**What needs to be done:** Copy the entries below exactly, but only from the line containing "F99W among target" through the final line.

**Data provided:**
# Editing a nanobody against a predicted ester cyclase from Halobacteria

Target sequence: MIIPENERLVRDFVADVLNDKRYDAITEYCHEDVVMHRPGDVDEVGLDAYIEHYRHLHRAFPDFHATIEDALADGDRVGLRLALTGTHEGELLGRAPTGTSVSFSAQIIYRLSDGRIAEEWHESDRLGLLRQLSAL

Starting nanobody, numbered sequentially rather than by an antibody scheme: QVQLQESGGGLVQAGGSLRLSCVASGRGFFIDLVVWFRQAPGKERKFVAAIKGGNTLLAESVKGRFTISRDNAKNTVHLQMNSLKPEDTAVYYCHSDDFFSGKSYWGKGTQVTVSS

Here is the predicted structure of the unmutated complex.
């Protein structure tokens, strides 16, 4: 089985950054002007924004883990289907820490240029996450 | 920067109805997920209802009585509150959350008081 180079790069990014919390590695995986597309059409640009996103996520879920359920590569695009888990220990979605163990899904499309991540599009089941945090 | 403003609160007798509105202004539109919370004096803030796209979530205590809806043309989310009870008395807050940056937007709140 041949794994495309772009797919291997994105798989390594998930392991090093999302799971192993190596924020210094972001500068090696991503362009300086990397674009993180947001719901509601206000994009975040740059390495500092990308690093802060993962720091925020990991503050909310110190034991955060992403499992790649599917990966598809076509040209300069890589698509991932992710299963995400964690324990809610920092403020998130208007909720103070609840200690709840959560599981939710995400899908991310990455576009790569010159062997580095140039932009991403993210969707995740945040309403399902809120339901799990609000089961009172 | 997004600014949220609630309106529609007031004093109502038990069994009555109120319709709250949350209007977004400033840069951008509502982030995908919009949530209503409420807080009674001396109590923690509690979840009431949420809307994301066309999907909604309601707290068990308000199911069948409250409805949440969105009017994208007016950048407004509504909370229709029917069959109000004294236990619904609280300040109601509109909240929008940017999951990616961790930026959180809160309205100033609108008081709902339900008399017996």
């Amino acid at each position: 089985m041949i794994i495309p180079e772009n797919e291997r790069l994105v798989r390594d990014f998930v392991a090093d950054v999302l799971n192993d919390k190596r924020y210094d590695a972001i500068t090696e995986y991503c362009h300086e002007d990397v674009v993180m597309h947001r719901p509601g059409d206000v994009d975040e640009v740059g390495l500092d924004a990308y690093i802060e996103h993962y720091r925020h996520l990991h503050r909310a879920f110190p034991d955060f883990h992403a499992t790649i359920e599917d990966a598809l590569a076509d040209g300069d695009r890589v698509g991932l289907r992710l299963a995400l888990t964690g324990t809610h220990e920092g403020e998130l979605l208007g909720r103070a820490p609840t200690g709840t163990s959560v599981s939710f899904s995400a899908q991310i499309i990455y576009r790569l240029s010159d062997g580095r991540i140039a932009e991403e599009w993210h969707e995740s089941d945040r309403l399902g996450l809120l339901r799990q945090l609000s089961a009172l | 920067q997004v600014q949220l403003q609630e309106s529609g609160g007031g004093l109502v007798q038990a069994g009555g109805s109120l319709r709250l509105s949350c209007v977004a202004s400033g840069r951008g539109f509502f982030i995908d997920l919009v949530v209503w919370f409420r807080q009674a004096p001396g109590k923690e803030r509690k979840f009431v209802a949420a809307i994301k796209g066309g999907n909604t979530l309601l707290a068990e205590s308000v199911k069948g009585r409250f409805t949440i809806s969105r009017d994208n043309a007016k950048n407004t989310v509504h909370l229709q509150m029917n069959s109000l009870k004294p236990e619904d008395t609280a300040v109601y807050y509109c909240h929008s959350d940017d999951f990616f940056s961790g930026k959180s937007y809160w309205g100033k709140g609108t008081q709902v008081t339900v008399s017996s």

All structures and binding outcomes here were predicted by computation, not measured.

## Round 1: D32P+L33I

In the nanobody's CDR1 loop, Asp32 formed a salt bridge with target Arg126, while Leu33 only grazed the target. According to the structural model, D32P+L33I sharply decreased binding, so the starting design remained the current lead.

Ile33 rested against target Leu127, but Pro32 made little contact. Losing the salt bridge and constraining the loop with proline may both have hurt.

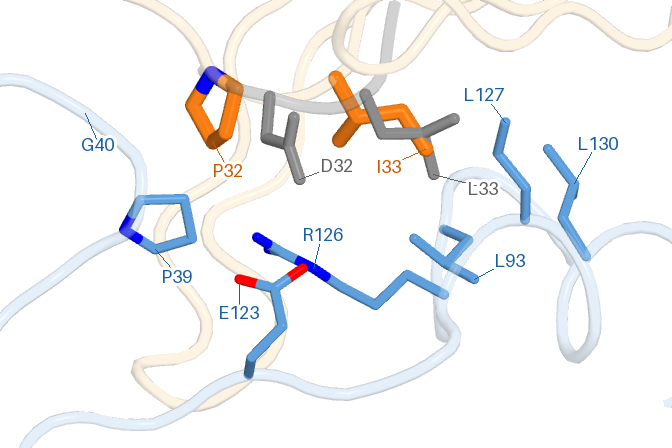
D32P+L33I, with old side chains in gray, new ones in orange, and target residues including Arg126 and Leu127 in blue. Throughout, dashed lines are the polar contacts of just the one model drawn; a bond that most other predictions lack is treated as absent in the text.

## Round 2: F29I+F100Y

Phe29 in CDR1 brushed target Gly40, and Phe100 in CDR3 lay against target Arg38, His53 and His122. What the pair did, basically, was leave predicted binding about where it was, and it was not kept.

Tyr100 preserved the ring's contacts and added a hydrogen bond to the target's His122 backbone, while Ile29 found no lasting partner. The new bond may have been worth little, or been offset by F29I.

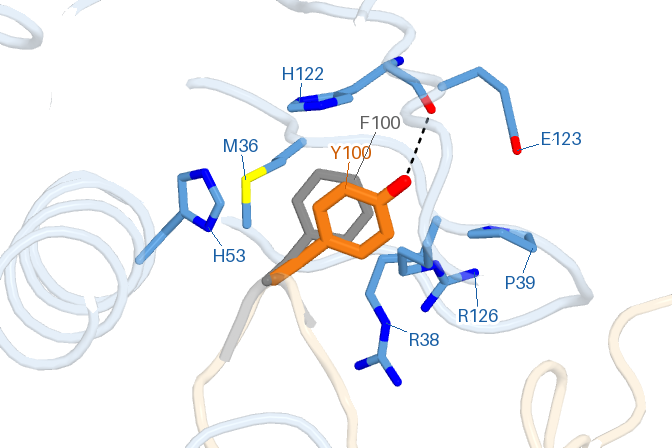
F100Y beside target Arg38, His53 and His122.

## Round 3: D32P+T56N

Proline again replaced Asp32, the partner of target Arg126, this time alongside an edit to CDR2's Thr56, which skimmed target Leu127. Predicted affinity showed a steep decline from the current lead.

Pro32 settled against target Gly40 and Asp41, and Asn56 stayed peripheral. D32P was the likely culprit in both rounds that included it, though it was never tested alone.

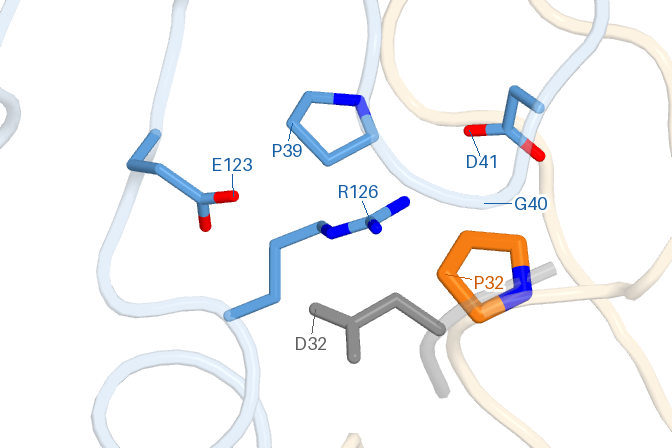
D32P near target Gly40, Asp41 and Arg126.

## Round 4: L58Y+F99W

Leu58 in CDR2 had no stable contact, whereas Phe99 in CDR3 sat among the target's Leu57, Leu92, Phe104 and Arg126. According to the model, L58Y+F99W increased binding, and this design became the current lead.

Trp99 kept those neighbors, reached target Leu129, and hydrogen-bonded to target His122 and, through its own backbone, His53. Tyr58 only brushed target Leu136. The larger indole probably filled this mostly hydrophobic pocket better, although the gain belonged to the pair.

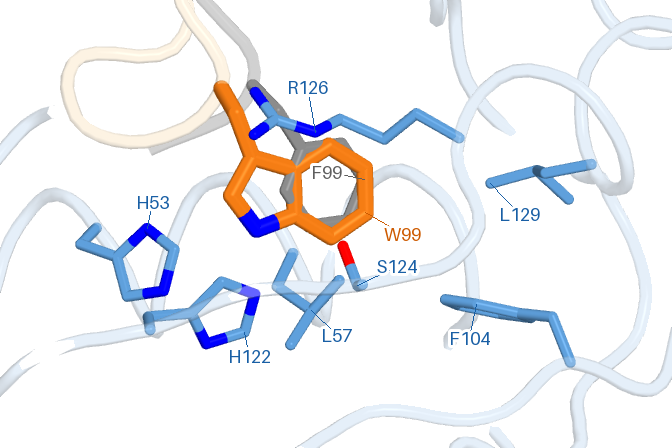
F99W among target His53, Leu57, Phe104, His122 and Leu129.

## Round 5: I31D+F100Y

**Solution to this task:**
F99W among target His53, Leu57, Phe104, His122 and Leu129.

## Round 5: I31D+F100Y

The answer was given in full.